Cryptostylis ovata, commonly known as slipper orchid or western tongue orchid, is an orchid endemic to Western Australia. It is a common, summer flowering species with dark green leaves with a white central vein and up to fifteen pale greenish flowers with a brownish red labellum with a network of darker veins.

==Description==
Cryptostylis ovata is a terrestrial, perennial, deciduous, herb which usually grows in colonies although only a few plants may flower in any one year. It has one to several egg-shaped leaves 100-250 mm long and 40-80 mm wide on a petiole 30-60 mm long. The leaves are dark green with a central white vein on the upper surface and purplish red below. This species is the only orchid in Western Australia to have leaves throughout the year. Between four and fifteen flowers 20-30 mm long and 15-20 mm wide are borne on a flower stem 250-700 mm high. The sepals and petals are greenish yellow, the sepals 20-30 mm long and 4-5 mm wide and the petals shorter and narrower. The most prominent feature of the flower is its labellum which is 26-30 mm long, 10-14 mm wide when flattened, projects stiffly forwards and is reddish brown with a fine network of darker veins.

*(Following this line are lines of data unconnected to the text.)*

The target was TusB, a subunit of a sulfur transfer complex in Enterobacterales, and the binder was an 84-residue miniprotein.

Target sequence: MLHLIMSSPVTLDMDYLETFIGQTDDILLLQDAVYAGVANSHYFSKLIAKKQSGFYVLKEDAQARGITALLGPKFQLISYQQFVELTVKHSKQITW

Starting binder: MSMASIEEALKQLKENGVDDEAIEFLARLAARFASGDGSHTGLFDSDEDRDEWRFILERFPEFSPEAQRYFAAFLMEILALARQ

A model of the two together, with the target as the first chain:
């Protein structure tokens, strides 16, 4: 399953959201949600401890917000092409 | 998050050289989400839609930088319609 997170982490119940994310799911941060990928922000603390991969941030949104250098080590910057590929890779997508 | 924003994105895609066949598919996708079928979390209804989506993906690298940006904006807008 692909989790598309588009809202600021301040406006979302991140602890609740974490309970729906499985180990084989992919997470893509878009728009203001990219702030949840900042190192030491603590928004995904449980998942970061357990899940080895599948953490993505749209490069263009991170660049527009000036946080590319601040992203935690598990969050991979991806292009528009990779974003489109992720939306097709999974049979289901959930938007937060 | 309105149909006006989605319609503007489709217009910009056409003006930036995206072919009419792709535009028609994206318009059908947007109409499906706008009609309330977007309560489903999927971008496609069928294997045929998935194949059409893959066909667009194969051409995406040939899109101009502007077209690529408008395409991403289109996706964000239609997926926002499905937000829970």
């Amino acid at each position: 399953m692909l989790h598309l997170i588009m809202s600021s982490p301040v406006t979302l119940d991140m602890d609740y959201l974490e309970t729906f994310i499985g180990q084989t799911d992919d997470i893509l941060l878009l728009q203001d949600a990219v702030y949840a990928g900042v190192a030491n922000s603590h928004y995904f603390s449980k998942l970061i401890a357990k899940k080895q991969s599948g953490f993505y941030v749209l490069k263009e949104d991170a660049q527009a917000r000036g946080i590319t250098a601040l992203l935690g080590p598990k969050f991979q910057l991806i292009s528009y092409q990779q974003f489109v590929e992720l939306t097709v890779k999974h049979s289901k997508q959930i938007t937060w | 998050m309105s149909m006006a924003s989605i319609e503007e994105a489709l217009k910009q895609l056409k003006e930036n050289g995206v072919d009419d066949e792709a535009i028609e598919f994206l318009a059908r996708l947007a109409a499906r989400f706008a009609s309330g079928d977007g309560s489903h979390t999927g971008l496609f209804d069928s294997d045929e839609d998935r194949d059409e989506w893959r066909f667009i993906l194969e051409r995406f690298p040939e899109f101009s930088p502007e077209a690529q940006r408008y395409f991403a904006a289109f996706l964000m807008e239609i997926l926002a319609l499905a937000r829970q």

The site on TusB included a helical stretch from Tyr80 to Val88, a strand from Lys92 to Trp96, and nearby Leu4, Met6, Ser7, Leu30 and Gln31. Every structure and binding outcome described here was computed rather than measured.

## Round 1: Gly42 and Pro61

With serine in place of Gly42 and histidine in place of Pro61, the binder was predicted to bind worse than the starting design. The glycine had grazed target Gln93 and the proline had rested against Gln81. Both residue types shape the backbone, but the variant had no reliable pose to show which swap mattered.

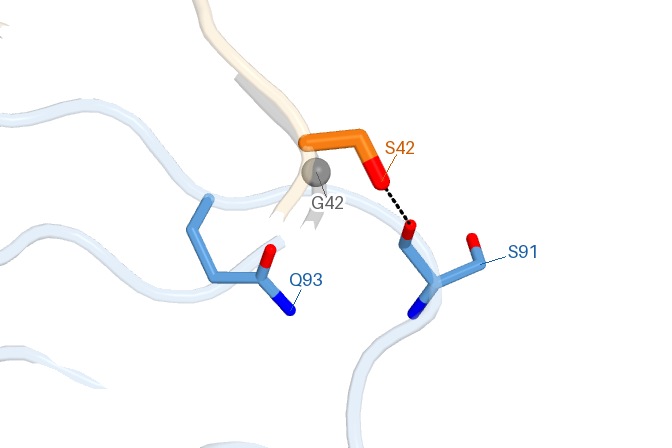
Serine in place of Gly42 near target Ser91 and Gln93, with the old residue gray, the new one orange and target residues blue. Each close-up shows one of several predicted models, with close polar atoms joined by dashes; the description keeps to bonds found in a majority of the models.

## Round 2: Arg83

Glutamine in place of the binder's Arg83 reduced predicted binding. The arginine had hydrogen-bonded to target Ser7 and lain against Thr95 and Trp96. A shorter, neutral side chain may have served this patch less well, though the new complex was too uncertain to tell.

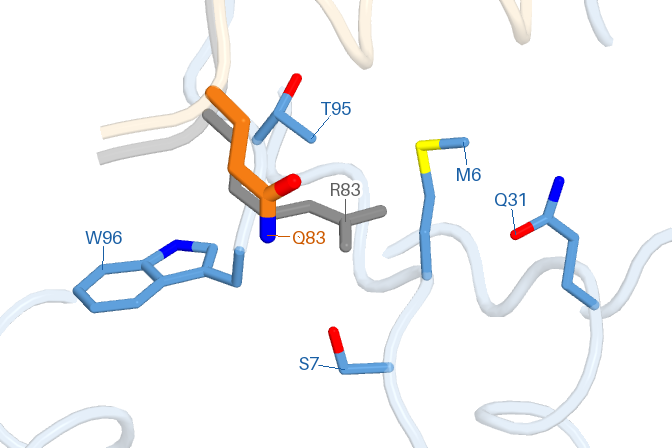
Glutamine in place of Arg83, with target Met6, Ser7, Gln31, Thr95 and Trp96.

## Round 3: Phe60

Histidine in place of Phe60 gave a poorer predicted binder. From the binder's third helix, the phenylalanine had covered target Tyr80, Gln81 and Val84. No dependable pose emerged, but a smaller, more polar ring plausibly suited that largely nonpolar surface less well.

Flowering occurs from November to February.

==Taxonomy and naming==
Cryptostylis ovata was first formally described in 1810 by Robert Brown and the description was published in Prodromus Florae Novae Hollandiae et Insulae Van Diemen. The specific epithet (ovata) is a Latin word meaning "egg-shaped", referring to the shape of the leaves.

==Distribution and habitat==
The slipper orchid is widespread and common in a wide range of habitats from coastal scrub to high rainfall forests. It is mainly found between Perth and Albany but sometimes further east, in the Esperance Plains, Jarrah Forest, Swan Coastal Plain and Warren biogeographic regions.